• Your goal: Your task is to write out every line of the data exactly. Drop the pictures.
—————
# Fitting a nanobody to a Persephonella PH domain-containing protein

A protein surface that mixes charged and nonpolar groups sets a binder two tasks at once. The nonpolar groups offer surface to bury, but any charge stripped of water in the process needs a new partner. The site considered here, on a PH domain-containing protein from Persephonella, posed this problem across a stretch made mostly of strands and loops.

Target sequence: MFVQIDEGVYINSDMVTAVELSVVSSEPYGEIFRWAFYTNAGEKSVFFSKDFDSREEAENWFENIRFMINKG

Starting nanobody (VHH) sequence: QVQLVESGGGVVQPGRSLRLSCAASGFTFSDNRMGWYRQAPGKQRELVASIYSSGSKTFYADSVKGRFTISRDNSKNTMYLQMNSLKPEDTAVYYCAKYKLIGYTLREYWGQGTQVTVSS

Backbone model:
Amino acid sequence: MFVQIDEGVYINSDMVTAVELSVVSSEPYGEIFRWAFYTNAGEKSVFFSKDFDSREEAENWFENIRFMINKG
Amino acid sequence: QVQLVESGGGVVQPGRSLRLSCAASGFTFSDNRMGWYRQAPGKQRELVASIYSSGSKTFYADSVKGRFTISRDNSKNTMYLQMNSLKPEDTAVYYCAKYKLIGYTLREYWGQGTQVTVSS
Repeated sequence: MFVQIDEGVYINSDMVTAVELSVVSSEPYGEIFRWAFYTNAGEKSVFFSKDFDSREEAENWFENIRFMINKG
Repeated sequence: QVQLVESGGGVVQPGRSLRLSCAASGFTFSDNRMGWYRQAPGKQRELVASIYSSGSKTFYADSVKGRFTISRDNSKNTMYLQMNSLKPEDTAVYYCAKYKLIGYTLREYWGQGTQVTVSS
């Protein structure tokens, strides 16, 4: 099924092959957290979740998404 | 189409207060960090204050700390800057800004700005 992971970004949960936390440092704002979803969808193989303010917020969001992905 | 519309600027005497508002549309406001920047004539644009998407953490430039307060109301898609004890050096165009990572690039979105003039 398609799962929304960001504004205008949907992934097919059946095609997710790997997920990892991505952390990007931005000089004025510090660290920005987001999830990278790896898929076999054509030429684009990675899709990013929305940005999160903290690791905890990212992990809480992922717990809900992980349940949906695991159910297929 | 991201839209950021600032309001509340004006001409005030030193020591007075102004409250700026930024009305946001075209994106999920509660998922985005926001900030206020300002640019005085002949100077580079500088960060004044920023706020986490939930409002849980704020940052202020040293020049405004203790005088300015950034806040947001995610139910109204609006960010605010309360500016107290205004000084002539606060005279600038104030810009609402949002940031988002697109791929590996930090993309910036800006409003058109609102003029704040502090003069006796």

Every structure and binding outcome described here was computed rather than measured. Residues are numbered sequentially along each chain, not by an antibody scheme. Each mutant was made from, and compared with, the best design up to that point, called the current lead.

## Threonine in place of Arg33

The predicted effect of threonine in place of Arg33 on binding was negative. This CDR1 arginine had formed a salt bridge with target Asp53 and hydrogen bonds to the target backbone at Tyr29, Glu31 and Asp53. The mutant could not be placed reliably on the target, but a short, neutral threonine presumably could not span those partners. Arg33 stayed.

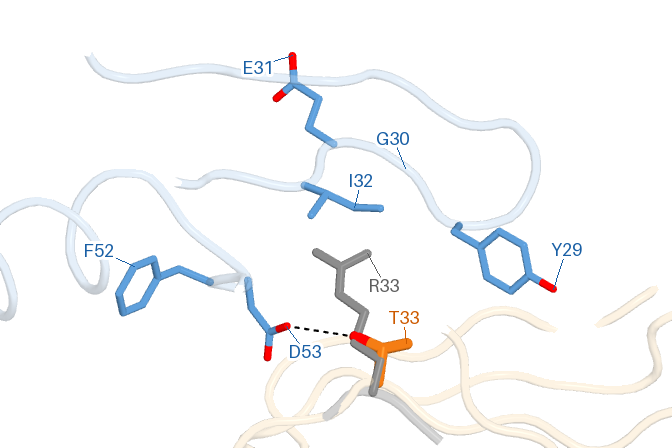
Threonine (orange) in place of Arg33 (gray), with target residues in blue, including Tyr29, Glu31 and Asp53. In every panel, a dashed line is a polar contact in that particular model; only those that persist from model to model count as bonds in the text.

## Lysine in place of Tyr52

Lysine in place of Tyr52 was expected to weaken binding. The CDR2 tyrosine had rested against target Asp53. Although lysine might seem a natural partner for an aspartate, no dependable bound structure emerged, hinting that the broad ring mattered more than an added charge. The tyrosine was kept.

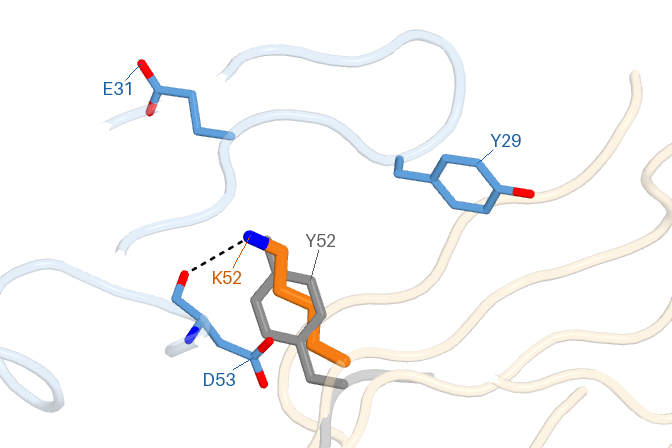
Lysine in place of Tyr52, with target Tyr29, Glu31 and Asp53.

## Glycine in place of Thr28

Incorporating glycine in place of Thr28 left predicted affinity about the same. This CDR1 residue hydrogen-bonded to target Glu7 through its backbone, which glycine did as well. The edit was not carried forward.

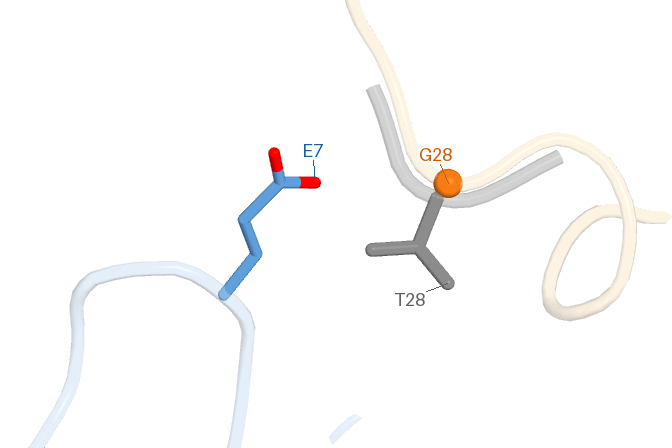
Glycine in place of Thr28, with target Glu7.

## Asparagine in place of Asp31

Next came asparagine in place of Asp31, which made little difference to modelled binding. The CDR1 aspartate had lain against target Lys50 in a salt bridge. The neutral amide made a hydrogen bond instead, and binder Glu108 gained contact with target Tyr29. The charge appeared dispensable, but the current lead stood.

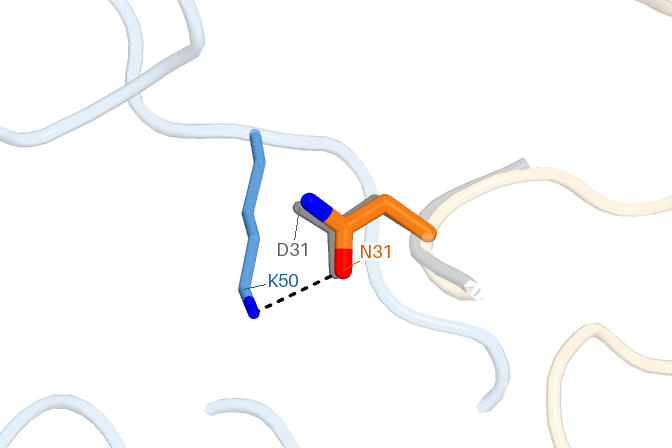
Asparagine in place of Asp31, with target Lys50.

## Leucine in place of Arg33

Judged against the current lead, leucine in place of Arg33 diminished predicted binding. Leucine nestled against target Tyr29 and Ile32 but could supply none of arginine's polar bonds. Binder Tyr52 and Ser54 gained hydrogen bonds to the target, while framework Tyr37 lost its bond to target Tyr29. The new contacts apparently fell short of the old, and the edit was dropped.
—————
• Result of this task:
# Fitting a nanobody to a Persephonella PH domain-containing protein

A protein surface that mixes charged and nonpolar groups sets a binder two tasks at once. The nonpolar groups offer surface to bury, but any charge stripped of water in the process needs a new partner. The site considered here, on a PH domain-containing protein from Persephonella, posed this problem across a stretch made mostly of strands and loops.

Target sequence: MFVQIDEGVYINSDMVTAVELSVVSSEPYGEIFRWAFYTNAGEKSVFFSKDFDSREEAENWFENIRFMINKG

Starting nanobody (VHH) sequence: QVQLVESGGGVVQPGRSLRLSCAASGFTFSDNRMGWYRQAPGKQRELVASIYSSGSKTFYADSVKGRFTISRDNSKNTMYLQMNSLKPEDTAVYYCAKYKLIGYTLREYWGQGTQVTVSS

Backbone model:
Amino acid sequence: MFVQIDEGVYINSDMVTAVELSVVSSEPYGEIFRWAFYTNAGEKSVFFSKDFDSREEAENWFENIRFMINKG
Amino acid sequence: QVQLVESGGGVVQPGRSLRLSCAASGFTFSDNRMGWYRQAPGKQRELVASIYSSGSKTFYADSVKGRFTISRDNSKNTMYLQMNSLKPEDTAVYYCAKYKLIGYTLREYWGQGTQVTVSS
Repeated sequence: MFVQIDEGVYINSDMVTAVELSVVSSEPYGEIFRWAFYTNAGEKSVFFSKDFDSREEAENWFENIRFMINKG
Repeated sequence: QVQLVESGGGVVQPGRSLRLSCAASGFTFSDNRMGWYRQAPGKQRELVASIYSSGSKTFYADSVKGRFTISRDNSKNTMYLQMNSLKPEDTAVYYCAKYKLIGYTLREYWGQGTQVTVSS
């Protein structure tokens, strides 16, 4: 099924092959957290979740998404 | 189409207060960090204050700390800057800004700005 992971970004949960936390440092704002979803969808193989303010917020969001992905 | 519309600027005497508002549309406001920047004539644009998407953490430039307060109301898609004890050096165009990572690039979105003039 398609799962929304960001504004205008949907992934097919059946095609997710790997997920990892991505952390990007931005000089004025510090660290920005987001999830990278790896898929076999054509030429684009990675899709990013929305940005999160903290690791905890990212992990809480992922717990809900992980349940949906695991159910297929 | 991201839209950021600032309001509340004006001409005030030193020591007075102004409250700026930024009305946001075209994106999920509660998922985005926001900030206020300002640019005085002949100077580079500088960060004044920023706020986490939930409002849980704020940052202020040293020049405004203790005088300015950034806040947001995610139910109204609006960010605010309360500016107290205004000084002539606060005279600038104030810009609402949002940031988002697109791929590996930090993309910036800006409003058109609102003029704040502090003069006796």

Every structure and binding outcome described here was computed rather than measured. Residues are numbered sequentially along each chain, not by an antibody scheme. Each mutant was made from, and compared with, the best design up to that point, called the current lead.

## Threonine in place of Arg33

The predicted effect of threonine in place of Arg33 on binding was negative. This CDR1 arginine had formed a salt bridge with target Asp53 and hydrogen bonds to the target backbone at Tyr29, Glu31 and Asp53. The mutant could not be placed reliably on the target, but a short, neutral threonine presumably could not span those partners. Arg33 stayed.

Threonine (orange) in place of Arg33 (gray), with target residues in blue, including Tyr29, Glu31 and Asp53. In every panel, a dashed line is a polar contact in that particular model; only those that persist from model to model count as bonds in the text.

## Lysine in place of Tyr52

Lysine in place of Tyr52 was expected to weaken binding. The CDR2 tyrosine had rested against target Asp53. Although lysine might seem a natural partner for an aspartate, no dependable bound structure emerged, hinting that the broad ring mattered more than an added charge. The tyrosine was kept.

Lysine in place of Tyr52, with target Tyr29, Glu31 and Asp53.

## Glycine in place of Thr28

Incorporating glycine in place of Thr28 left predicted affinity about the same. This CDR1 residue hydrogen-bonded to target Glu7 through its backbone, which glycine did as well. The edit was not carried forward.

Glycine in place of Thr28, with target Glu7.

## Asparagine in place of Asp31

Next came asparagine in place of Asp31, which made little difference to modelled binding. The CDR1 aspartate had lain against target Lys50 in a salt bridge. The neutral amide made a hydrogen bond instead, and binder Glu108 gained contact with target Tyr29. The charge appeared dispensable, but the current lead stood.

Asparagine in place of Asp31, with target Lys50.

## Leucine in place of Arg33

Judged against the current lead, leucine in place of Arg33 diminished predicted binding. Leucine nestled against target Tyr29 and Ile32 but could supply none of arginine's polar bonds. Binder Tyr52 and Ser54 gained hydrogen bonds to the target, while framework Tyr37 lost its bond to target Tyr29. The new contacts apparently fell short of the old, and the edit was dropped.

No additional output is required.